» Aim of the task
Which lines in the records below mention the word "antibody"? Copy each one out.

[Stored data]
* * * * *

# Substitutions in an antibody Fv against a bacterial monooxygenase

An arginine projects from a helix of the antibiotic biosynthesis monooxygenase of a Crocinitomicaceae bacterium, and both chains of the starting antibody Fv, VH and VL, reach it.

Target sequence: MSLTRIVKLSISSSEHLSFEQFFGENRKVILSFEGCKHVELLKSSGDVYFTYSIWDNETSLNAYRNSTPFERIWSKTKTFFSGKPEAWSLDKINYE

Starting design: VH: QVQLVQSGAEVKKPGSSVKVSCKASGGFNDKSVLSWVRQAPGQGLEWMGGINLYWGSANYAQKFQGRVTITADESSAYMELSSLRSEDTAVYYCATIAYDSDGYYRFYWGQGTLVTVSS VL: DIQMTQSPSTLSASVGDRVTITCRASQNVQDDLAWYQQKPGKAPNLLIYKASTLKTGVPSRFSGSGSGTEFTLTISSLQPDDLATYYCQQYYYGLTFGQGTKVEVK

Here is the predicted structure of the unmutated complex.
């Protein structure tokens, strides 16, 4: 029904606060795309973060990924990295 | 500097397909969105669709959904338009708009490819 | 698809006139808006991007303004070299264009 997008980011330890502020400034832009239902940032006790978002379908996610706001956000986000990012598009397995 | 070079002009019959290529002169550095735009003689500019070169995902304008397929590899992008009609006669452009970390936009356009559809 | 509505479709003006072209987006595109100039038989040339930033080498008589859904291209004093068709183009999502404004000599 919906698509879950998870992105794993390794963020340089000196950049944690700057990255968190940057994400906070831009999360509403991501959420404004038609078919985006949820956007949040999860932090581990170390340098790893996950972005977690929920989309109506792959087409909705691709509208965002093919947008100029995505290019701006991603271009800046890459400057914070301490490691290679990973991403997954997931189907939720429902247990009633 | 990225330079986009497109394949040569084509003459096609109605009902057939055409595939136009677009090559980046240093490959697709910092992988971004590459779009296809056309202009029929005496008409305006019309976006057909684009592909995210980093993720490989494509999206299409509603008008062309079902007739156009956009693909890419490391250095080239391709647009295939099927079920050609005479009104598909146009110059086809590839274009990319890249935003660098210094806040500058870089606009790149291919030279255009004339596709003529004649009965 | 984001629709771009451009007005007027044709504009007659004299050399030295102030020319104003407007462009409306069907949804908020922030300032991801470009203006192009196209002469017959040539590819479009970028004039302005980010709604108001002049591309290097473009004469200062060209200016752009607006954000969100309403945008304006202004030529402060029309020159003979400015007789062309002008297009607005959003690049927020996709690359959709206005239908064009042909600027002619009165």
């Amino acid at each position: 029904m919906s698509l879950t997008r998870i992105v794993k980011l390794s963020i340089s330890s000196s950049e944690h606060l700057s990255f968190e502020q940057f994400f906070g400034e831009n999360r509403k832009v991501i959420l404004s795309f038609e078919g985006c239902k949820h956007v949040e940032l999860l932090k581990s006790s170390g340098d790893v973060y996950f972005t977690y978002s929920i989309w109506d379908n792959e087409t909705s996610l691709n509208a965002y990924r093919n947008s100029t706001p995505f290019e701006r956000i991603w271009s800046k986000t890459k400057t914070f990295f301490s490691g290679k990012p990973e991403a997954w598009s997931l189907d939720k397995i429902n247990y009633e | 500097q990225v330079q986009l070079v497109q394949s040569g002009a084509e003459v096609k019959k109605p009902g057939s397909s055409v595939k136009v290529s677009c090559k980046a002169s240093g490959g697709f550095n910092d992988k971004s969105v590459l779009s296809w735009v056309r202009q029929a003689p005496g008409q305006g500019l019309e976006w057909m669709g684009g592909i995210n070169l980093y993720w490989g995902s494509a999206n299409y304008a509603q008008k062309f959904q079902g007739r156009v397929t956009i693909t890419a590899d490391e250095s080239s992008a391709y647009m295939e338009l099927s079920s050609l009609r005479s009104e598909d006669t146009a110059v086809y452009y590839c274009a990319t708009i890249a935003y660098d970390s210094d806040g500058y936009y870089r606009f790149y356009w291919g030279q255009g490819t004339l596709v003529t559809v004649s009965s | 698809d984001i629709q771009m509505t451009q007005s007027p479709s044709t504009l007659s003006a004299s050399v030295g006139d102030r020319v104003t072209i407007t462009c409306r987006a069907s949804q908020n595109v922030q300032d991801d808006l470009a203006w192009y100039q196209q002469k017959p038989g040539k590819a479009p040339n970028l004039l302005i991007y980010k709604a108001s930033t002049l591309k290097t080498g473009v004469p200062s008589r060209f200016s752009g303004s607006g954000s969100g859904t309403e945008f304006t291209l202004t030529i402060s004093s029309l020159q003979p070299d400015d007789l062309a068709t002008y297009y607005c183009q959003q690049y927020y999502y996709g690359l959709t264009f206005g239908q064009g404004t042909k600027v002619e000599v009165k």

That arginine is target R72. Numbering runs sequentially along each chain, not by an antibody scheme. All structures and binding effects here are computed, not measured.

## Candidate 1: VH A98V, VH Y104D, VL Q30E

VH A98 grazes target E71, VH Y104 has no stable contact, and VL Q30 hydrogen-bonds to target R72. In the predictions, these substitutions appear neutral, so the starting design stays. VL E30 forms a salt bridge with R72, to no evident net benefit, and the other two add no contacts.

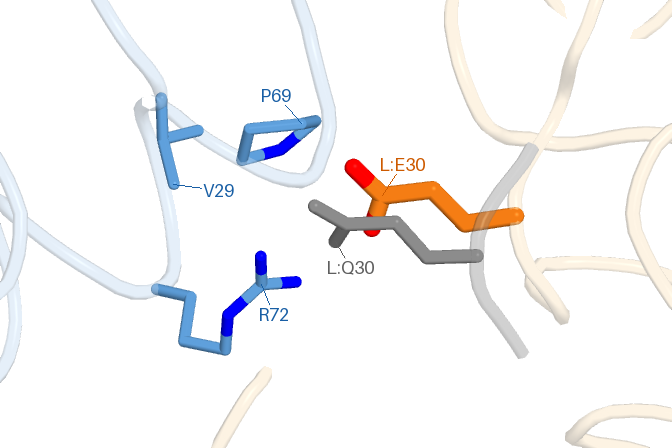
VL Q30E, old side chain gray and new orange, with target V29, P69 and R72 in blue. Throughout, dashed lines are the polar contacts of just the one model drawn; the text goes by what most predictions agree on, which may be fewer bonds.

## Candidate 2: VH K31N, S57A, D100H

* * * * *

» Response to this task
# Substitutions in an antibody Fv against a bacterial monooxygenase
An arginine projects from a helix of the antibiotic biosynthesis monooxygenase of a Crocinitomicaceae bacterium, and both chains of the starting antibody Fv, VH and VL, reach it.
That arginine is target R72. Numbering runs sequentially along each chain, not by an antibody scheme. All structures and binding effects here are computed, not measured.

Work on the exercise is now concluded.